Gen. Angel Vivas Perdomo was being held by military intelligence agents after they detained him while driving near his home in eastern Caracas, said Vivas Perdomo's lawyer, Jose Zaa.
"We hope that he leaves because he shouldn't be facing charges," Zaa told The Associated Press in a telephone interview.
Vivas Perdomo has asked Venezuela's Supreme Court to toss out Chavez's order for troops to salute with the motto: "Fatherland, socialism or death - we will triumph." The general claims the motto is unconstitutional and that it violates the military's apolitical tradition.
Zaa said it was not clear why the general was detained.
Hours earlier on Tuesday, Vivas Perdomo told reporters that the Cuban-inspired slogan used by Chavez should be replaced with a historic statement once made by 19th-century independence hero Francisco de Miranda: "Death to tyranny, long live freedom!"

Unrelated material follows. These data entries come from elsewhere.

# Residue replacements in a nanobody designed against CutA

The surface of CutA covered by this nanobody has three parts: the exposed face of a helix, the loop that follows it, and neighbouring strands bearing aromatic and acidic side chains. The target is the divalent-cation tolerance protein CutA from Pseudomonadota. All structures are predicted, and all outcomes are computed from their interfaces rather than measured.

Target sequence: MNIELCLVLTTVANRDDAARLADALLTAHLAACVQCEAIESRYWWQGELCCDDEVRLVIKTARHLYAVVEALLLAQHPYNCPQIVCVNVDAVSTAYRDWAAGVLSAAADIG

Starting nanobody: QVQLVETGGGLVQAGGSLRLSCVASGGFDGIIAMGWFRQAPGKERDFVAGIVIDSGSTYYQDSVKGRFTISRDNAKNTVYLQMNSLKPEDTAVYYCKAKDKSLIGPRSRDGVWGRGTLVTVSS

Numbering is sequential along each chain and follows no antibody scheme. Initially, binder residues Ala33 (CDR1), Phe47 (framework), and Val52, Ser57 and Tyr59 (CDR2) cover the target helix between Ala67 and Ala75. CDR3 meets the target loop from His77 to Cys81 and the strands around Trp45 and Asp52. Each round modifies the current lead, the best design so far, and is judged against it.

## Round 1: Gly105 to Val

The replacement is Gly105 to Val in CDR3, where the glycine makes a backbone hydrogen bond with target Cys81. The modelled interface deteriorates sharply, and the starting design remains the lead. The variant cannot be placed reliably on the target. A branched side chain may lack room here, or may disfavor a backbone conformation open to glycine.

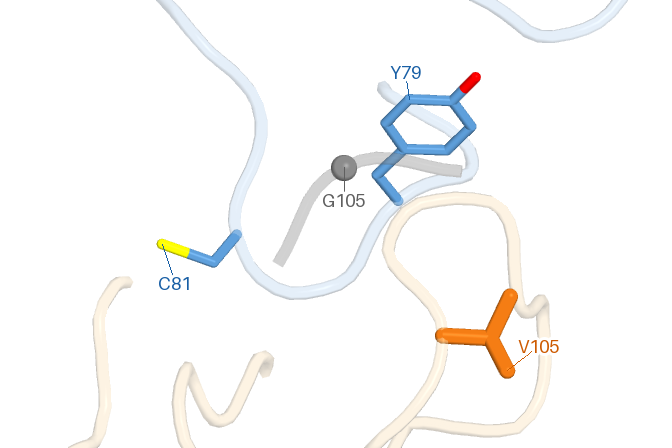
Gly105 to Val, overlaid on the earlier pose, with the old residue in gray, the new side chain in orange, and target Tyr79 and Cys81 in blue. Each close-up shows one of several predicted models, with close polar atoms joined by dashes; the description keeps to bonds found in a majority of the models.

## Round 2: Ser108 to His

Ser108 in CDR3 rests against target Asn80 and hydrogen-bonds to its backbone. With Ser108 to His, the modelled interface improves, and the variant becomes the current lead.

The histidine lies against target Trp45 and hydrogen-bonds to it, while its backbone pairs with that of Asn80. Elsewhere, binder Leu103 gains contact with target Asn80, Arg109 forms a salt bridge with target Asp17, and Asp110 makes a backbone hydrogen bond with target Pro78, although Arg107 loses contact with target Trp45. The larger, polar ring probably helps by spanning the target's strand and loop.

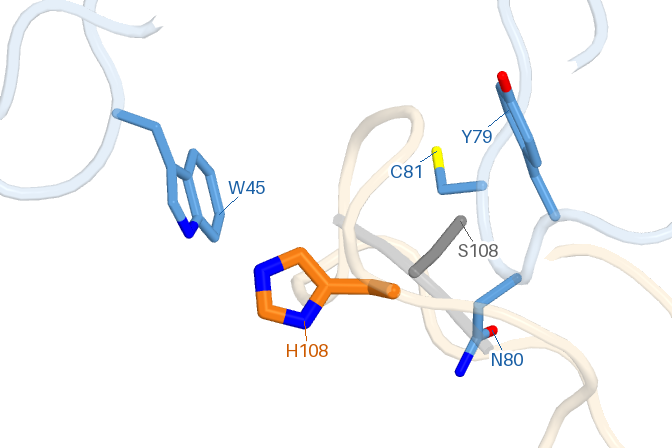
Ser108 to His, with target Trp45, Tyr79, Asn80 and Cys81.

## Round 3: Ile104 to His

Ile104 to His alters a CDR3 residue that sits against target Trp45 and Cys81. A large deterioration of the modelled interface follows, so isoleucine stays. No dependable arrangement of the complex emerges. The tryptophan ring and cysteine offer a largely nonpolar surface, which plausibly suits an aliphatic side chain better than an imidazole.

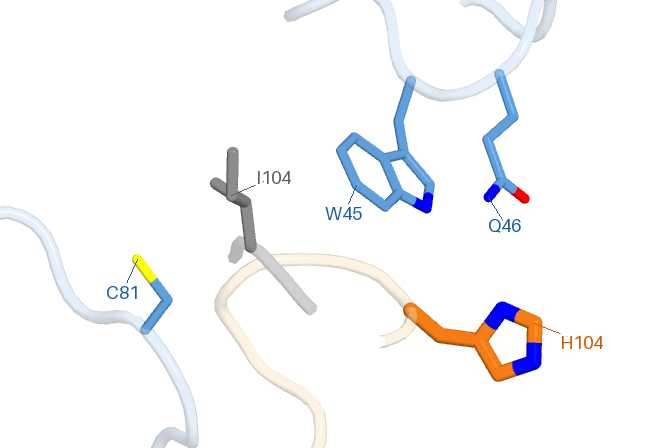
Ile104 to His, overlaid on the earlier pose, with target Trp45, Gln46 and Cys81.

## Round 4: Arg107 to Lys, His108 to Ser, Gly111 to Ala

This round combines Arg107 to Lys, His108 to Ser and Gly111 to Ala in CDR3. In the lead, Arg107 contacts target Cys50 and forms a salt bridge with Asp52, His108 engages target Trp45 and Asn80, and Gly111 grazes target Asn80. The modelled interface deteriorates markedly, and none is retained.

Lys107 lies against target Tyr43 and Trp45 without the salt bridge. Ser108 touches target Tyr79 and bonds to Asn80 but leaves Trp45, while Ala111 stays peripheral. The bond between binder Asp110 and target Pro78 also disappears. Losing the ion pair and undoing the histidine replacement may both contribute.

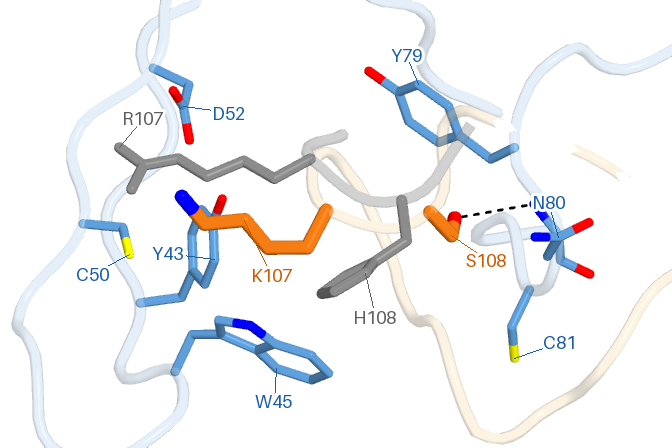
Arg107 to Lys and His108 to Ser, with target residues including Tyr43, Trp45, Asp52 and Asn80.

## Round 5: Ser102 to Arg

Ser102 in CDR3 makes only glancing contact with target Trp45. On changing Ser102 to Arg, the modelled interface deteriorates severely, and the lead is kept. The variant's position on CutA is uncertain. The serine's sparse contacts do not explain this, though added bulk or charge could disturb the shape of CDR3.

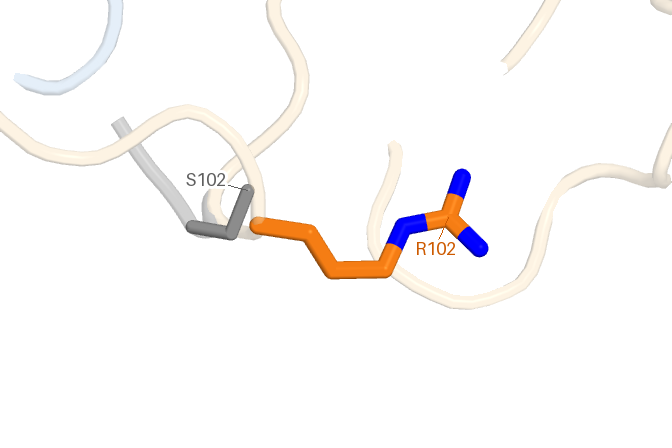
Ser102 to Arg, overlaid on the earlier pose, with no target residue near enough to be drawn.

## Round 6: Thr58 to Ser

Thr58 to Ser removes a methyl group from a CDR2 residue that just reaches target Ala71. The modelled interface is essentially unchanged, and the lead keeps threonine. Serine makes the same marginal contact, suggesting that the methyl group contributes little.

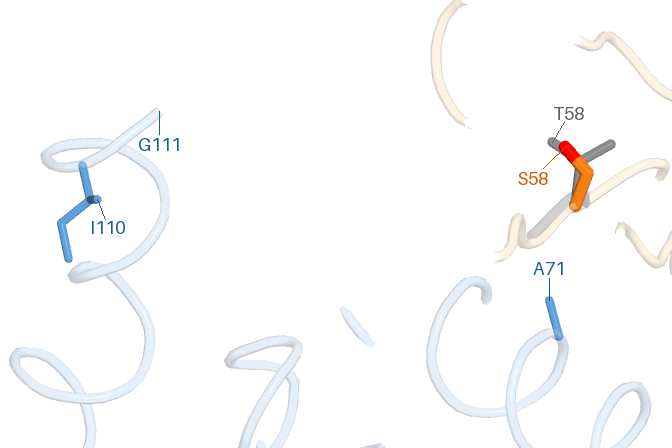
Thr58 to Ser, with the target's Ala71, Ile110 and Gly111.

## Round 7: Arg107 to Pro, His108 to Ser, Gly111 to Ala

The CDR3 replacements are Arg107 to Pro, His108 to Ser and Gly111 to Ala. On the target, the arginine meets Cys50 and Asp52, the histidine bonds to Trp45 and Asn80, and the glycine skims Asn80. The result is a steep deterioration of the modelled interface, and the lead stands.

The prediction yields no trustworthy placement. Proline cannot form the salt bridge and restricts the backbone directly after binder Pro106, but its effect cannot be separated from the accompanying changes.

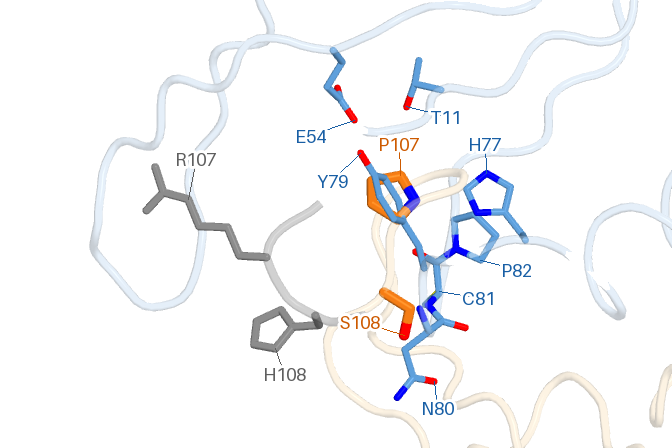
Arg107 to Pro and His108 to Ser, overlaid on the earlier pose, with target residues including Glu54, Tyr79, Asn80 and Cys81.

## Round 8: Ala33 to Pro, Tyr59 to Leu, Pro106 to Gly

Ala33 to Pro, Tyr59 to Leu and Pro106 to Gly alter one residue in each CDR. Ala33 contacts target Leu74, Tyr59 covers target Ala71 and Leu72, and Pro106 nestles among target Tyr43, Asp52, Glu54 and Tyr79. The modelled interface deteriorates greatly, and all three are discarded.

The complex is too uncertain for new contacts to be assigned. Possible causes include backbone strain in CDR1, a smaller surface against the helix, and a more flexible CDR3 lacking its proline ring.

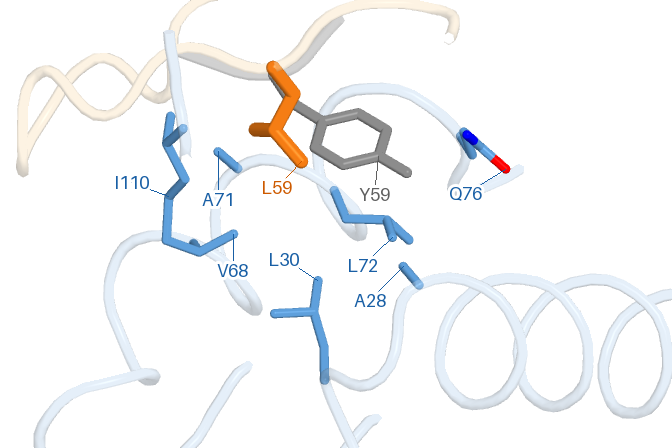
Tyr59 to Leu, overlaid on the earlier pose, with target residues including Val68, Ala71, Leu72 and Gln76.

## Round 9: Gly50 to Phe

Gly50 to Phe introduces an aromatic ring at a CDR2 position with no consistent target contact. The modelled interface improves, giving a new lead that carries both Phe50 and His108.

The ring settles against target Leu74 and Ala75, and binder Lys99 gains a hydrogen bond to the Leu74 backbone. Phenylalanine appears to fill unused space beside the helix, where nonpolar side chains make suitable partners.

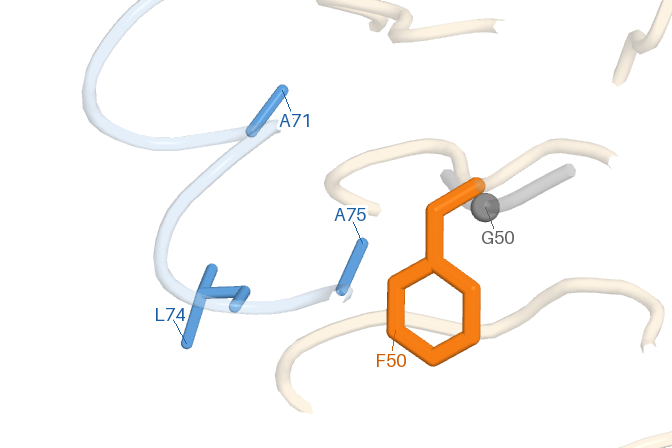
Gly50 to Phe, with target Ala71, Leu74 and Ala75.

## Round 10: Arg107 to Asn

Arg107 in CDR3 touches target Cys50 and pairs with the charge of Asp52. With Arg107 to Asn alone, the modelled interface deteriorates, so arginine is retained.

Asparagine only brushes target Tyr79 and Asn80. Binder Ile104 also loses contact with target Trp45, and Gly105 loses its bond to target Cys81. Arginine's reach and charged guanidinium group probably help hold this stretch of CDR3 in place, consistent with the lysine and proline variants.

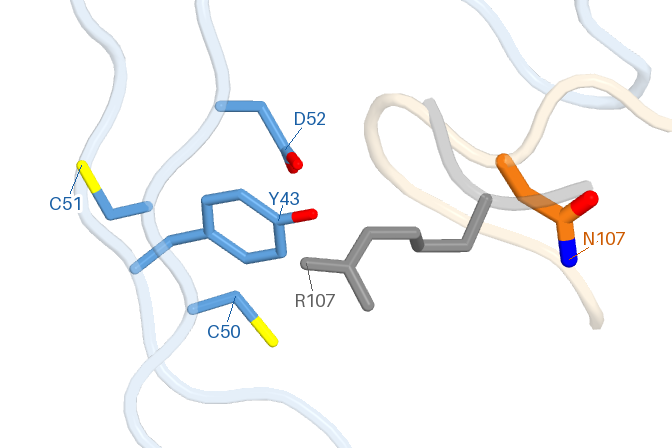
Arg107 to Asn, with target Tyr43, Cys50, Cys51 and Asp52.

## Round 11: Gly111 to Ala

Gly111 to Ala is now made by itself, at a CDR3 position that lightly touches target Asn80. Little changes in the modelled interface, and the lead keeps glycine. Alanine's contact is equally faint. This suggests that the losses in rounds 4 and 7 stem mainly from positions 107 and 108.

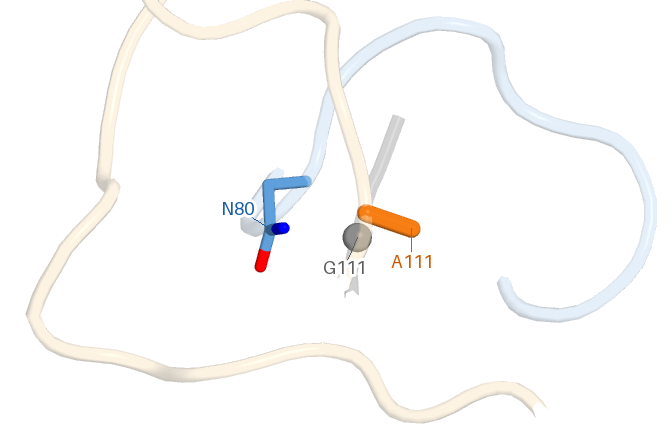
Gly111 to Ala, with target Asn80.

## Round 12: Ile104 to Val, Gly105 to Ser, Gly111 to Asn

The 51-year-old general has said he turned to the Supreme Court after exhausting all avenues of internal appeal - including a request to Defense Minister Gen. Gustavo Rangel Briceno for the slogan to be eliminated.
He was engineering director at the Defense Ministry until January 2007, when he asked to leave after complaining to his superiors that Chavez was imposing the socialist motto. He plans to retire in July.
Chavez - a former paratroop commander - has recently warned that his opponents are attempting to stir up discontent in the barracks. But the socialist leader says the military is prepared to defeat a possible coup attempt.
Vivas Perdomo denies trying to spur a rebellion within the armed forces.
Chavez survived a short-lived military rebellion in 2002.